CHAPTER XXXIII

GRASP YOUR NETTLE

There is a wide difference between grasping your nettle and rushing in where angels fear to tread.

Several days had gone by and still the anxiously-looked-for summons had not arrived from Alfred Whittaker to his wife. To outward seeming Regina was as calm in the face of this new development of events as if no trace of cloud had ever arisen to come between her and her noble Alfred, but in her heart of hearts she watched every post with an anxiety that was absolutely at fever heat. At night, poor soul, she seemed to have given up sleeping, and Regina was a woman who needed, and had always taken, a fixed amount of time in bed—when I say that I mean of actual, sound, solid sleep. She was one of those persons who, docked of sleep, show the signs of wear and tear with fatal rapidity.

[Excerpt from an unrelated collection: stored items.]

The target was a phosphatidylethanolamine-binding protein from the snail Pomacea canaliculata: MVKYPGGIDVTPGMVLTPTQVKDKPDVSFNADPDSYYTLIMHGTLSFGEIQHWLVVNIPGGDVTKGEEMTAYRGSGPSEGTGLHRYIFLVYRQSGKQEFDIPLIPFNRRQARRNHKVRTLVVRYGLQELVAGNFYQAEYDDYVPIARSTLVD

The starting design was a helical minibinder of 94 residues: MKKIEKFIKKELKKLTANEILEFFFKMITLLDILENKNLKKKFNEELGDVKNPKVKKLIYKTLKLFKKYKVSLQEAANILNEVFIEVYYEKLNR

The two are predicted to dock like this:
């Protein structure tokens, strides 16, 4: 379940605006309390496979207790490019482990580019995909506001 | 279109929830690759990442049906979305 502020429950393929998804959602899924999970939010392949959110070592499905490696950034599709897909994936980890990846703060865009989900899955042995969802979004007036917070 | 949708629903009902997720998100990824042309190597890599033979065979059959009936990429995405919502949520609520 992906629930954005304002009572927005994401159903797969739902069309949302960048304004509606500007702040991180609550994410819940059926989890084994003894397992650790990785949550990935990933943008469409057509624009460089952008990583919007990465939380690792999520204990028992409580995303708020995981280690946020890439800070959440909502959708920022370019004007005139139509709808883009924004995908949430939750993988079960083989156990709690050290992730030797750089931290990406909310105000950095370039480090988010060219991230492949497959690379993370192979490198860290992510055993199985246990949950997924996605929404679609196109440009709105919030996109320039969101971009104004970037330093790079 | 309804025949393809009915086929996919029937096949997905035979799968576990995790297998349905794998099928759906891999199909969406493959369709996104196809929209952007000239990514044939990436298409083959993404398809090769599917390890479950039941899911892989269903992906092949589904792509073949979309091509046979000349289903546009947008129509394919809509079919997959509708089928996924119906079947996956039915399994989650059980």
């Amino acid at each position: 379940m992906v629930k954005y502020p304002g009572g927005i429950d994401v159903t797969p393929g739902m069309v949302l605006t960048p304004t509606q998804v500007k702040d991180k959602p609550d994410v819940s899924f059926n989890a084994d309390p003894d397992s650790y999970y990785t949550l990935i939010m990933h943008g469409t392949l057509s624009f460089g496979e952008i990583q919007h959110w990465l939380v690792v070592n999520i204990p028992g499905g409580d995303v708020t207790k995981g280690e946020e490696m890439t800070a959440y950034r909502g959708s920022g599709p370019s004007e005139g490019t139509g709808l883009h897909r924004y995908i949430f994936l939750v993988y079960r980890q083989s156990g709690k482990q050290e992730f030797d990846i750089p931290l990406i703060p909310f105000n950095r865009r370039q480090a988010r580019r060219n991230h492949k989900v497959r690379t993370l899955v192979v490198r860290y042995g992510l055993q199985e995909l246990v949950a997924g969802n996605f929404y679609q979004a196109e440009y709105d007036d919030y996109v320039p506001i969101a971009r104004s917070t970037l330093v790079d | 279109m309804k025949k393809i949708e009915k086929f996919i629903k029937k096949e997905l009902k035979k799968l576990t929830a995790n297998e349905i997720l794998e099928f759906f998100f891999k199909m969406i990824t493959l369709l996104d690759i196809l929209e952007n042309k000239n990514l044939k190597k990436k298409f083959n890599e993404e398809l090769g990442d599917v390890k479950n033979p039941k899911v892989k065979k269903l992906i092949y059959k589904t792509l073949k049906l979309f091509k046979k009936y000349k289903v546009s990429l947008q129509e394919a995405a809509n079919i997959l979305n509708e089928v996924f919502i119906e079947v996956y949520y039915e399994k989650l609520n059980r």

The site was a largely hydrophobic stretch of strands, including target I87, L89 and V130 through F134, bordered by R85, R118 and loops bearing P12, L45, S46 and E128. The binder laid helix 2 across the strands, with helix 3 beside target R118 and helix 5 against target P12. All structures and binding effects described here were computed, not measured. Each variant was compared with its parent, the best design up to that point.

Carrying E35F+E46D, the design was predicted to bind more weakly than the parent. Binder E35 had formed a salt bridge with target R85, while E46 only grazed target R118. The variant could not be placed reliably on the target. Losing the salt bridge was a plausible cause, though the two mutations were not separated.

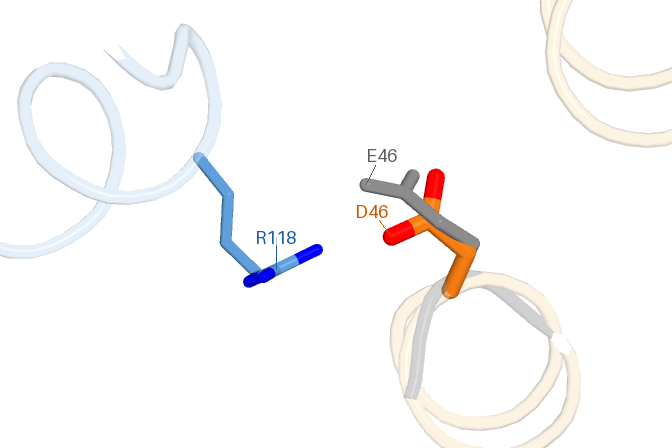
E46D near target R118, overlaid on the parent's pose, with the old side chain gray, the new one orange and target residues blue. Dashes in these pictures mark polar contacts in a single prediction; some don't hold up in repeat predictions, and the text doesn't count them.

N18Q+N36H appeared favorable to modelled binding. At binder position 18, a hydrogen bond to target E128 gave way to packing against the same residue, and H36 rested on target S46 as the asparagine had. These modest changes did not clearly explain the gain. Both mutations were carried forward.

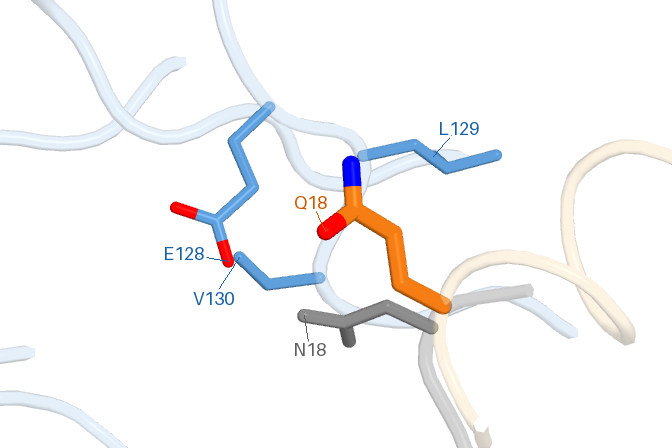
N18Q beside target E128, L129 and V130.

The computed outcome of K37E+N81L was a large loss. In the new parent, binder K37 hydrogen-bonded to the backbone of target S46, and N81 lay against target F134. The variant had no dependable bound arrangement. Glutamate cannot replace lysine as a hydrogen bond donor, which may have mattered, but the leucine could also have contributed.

During the greater part of the week she did not go out of the Park, but left word with the sympathetic Margaret, who was perfectly aware that something out of the common was on foot, that in case of a telegram she was to be fetched from such and such a house. Then Maudie came gliding along in her motor brougham, full of sympathy, and, I must confess, at the same time, full of anxiety as to her mother’s condition.

“How is it you are coming to the Park every day now?” Mrs. Whittaker asked on the sixth morning when Maudie arrived about lunch time.

“I was anxious about you, I thought you were not looking very well,” Maudie remarked.

“I am perfectly well.”

“Are you, dear? I fancied you were not quite yourself.”